Tuesday, March 15, 2011

Understanding Data Sources and Connection Pool in Weblogic


Terms like datasources and connection pools are very familiar to weblogic developers and admins. Most of the times developer ask for datasource creation on weblogic servers. Developers  or admins who have worked on Oracle Application server also will be familiar with these terms. Newbies often get confused about these and the difference between the two.


In simple terms Applications deployed on weblogic servers(managed servers) use the datasources( created on Weblogic server level) to connect to the databases.


Though the connection can be made at the deployed code level(JDBC connect strings) Data sources and their connection pools provide connection management processes that help keep your system running and performant.You can set options in the data source to suit your applications and your environment. 


I explain the concepts in more details below:






Data Sources


In WebLogic Server, you configure database connectivity by adding data sources to your WebLogic domain. WebLogic JDBC data sources provide database access and database connection management. Each data source contains a pool of database connections that are created when the data source is created and at server startup. Applications reserve a database connection from the data source by looking up the data source on the JNDI tree or in the local application context and then calling getConnection(). When finished with the connection, the application should call connection.close() as early as possible, which returns the database connection to the pool for other applications to use.


Connection Pool


Each JDBC data source has a pool of JDBC connections that are created when the data source is deployed or at server startup. Applications use a connection from the pool then return it when finished using the connection. Connection pooling enhances performance of the application server or deployed application response time by eliminating the costly task of creating database connections for the application.
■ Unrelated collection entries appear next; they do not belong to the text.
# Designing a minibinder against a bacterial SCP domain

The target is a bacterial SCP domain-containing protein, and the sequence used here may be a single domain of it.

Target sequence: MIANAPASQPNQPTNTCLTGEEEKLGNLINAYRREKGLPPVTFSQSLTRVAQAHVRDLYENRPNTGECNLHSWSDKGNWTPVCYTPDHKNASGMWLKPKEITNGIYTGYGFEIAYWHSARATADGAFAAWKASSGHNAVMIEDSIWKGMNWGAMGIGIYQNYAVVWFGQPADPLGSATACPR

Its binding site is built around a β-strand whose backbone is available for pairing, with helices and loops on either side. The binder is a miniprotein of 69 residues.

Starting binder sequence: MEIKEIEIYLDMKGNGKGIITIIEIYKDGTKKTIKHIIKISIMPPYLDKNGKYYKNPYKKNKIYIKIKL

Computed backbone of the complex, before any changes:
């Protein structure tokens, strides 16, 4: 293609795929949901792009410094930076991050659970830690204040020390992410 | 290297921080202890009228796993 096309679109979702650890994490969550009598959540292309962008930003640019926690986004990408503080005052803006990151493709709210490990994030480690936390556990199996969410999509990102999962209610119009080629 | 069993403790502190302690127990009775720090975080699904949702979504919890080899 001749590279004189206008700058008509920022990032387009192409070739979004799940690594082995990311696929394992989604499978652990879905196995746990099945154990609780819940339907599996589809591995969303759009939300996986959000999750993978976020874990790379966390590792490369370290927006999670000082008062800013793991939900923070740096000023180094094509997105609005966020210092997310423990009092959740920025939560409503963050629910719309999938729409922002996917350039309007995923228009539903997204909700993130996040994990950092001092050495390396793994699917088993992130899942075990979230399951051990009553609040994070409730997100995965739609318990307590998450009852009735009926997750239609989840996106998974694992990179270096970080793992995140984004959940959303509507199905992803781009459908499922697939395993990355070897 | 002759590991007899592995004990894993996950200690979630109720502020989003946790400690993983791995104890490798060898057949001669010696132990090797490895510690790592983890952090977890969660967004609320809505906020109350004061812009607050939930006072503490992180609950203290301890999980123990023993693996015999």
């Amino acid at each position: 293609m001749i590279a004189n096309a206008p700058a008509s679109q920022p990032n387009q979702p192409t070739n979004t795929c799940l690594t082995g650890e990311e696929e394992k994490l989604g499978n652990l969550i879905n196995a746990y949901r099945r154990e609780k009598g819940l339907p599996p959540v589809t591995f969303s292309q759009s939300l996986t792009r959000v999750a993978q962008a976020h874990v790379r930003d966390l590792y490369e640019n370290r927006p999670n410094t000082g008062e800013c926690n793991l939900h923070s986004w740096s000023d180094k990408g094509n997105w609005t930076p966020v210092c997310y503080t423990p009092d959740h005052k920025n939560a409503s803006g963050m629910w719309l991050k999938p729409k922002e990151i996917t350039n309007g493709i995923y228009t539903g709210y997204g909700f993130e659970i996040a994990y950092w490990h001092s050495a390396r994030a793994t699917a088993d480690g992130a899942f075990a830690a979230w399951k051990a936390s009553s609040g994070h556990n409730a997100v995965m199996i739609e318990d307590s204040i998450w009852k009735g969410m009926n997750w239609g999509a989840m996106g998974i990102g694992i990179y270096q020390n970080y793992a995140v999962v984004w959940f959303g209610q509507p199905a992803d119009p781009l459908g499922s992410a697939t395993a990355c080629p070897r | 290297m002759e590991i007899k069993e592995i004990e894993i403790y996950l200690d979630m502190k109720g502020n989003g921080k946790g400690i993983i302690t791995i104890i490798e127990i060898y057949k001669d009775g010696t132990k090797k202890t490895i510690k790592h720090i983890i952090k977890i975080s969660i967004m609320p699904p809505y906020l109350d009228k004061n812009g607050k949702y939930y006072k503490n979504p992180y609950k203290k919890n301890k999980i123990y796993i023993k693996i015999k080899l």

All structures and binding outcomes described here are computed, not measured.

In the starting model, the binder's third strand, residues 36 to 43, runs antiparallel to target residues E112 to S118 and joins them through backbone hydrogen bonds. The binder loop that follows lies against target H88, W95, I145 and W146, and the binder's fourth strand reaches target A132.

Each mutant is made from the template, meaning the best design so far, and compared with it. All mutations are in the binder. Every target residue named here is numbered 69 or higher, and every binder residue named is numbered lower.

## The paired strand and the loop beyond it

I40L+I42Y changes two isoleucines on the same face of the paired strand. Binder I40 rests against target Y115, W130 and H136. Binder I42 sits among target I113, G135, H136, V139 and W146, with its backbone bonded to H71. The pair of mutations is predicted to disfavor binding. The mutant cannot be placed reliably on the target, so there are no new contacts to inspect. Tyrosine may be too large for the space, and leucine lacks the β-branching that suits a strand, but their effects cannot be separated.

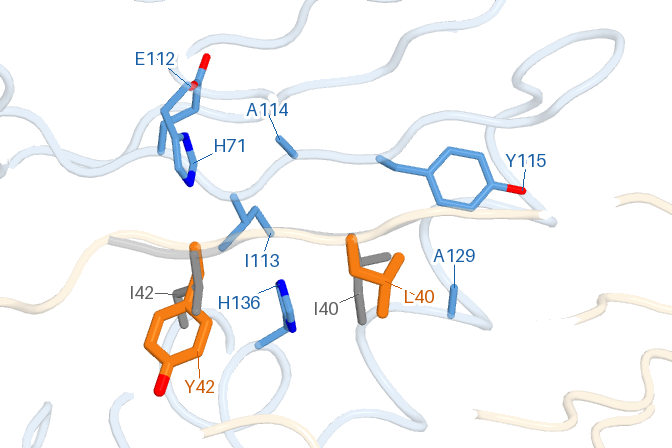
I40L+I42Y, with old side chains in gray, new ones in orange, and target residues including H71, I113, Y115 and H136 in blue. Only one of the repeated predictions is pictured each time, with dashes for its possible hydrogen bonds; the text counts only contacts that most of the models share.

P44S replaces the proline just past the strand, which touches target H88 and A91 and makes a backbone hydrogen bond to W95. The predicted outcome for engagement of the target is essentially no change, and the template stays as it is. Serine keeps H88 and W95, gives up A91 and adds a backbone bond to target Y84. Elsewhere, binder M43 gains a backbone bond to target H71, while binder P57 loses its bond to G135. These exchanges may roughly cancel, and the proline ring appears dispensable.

Hope the above post helps. In future posts I would write on how to create connection pools in Weblogic and more importantly tuning them.

1 comment:

  1. Hello Sanjay,
    We are facing a problem while using Weblogic data source with hibernate .
    So we have a jpa.properties which have an entry to use weblogic data source

    **********
    hibernate.connection.datasource=java/MyDS
    hibernate.jndi.url=t3://localhost:7001
    hibernate.jndi.class=weblogic.jndi.WLInitialContextFactory
    **********

    I have a standalone java program where millions of messages are coming and there are multiple java threads (max 50 at a time) running , using the data base connection to persist the data.

    Now the issue is what ever size I define for connection pool for this data source , I end up consuming all in a fraction of a second . I defined 250, 500 size. but still i get exception saying "Unable to get connection, increase size of data source".

    Can you point me to some details documentation which talks about how to configure an efficient data source in Weblogic? And use it with an external application (as in my case).

    I am using Oracle weblogic server 11gR1 patchset 3.